═══ Data in this exercise ═══

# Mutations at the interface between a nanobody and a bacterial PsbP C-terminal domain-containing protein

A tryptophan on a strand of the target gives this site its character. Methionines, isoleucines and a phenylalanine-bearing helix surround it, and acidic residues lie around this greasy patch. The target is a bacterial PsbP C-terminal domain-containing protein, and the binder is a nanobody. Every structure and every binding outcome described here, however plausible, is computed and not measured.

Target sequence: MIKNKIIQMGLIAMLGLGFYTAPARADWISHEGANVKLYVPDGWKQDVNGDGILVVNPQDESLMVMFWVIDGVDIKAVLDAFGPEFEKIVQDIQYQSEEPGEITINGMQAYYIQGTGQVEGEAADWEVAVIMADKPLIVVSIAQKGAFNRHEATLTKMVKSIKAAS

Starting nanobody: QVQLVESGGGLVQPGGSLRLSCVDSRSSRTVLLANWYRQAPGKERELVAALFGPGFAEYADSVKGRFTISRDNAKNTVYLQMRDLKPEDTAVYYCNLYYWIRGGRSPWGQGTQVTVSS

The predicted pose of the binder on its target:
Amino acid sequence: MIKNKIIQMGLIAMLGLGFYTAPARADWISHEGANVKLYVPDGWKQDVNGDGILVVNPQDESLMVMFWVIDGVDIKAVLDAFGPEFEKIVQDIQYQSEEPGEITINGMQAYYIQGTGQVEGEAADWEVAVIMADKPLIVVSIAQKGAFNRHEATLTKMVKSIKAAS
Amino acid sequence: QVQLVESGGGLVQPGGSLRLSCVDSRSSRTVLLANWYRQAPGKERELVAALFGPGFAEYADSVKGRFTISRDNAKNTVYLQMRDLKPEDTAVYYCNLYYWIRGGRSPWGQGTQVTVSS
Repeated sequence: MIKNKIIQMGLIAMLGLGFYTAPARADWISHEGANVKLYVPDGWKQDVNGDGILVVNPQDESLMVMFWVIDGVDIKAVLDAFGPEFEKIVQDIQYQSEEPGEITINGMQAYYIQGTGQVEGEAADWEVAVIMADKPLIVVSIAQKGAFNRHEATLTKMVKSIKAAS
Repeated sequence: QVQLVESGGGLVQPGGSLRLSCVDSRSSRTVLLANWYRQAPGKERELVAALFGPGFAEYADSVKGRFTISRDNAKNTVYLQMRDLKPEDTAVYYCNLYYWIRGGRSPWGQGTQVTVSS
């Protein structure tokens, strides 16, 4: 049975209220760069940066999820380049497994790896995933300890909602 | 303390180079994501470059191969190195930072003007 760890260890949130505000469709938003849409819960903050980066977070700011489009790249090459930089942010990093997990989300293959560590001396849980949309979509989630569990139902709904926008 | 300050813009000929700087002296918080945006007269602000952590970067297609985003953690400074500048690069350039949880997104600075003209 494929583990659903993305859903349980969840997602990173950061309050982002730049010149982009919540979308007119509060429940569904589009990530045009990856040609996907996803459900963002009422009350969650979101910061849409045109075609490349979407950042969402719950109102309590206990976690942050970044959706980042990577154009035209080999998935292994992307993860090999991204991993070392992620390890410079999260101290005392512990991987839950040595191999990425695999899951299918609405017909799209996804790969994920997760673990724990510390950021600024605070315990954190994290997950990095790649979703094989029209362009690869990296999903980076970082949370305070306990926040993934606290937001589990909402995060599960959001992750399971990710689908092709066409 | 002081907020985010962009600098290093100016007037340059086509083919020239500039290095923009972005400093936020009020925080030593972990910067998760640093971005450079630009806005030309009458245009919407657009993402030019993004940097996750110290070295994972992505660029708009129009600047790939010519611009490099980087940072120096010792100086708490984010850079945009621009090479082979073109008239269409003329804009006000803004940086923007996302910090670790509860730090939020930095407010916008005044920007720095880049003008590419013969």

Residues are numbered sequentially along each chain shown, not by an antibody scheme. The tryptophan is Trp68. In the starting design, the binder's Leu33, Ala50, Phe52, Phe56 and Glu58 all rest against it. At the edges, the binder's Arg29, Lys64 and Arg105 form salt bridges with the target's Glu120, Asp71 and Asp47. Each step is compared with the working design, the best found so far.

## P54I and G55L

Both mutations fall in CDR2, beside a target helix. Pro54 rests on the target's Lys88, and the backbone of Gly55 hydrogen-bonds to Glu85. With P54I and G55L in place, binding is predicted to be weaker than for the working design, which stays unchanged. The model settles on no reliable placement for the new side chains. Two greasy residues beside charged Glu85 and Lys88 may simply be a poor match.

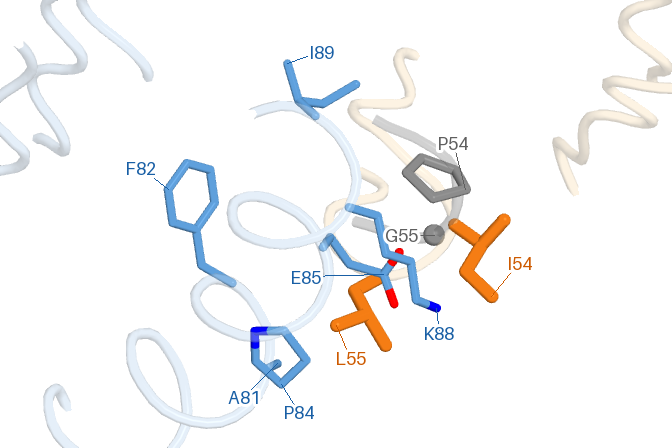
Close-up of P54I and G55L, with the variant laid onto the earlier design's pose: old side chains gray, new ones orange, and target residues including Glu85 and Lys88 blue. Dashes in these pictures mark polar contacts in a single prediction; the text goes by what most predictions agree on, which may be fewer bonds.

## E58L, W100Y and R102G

═══

-- About this exercise --
Write out, word for word, the line that contains "Close-up of P54I" and every line after it through the last line of the listing.

-- Output --
Close-up of P54I and G55L, with the variant laid onto the earlier design's pose: old side chains gray, new ones orange, and target residues including Glu85 and Lys88 blue. Dashes in these pictures mark polar contacts in a single prediction; the text goes by what most predictions agree on, which may be fewer bonds.

## E58L, W100Y and R102G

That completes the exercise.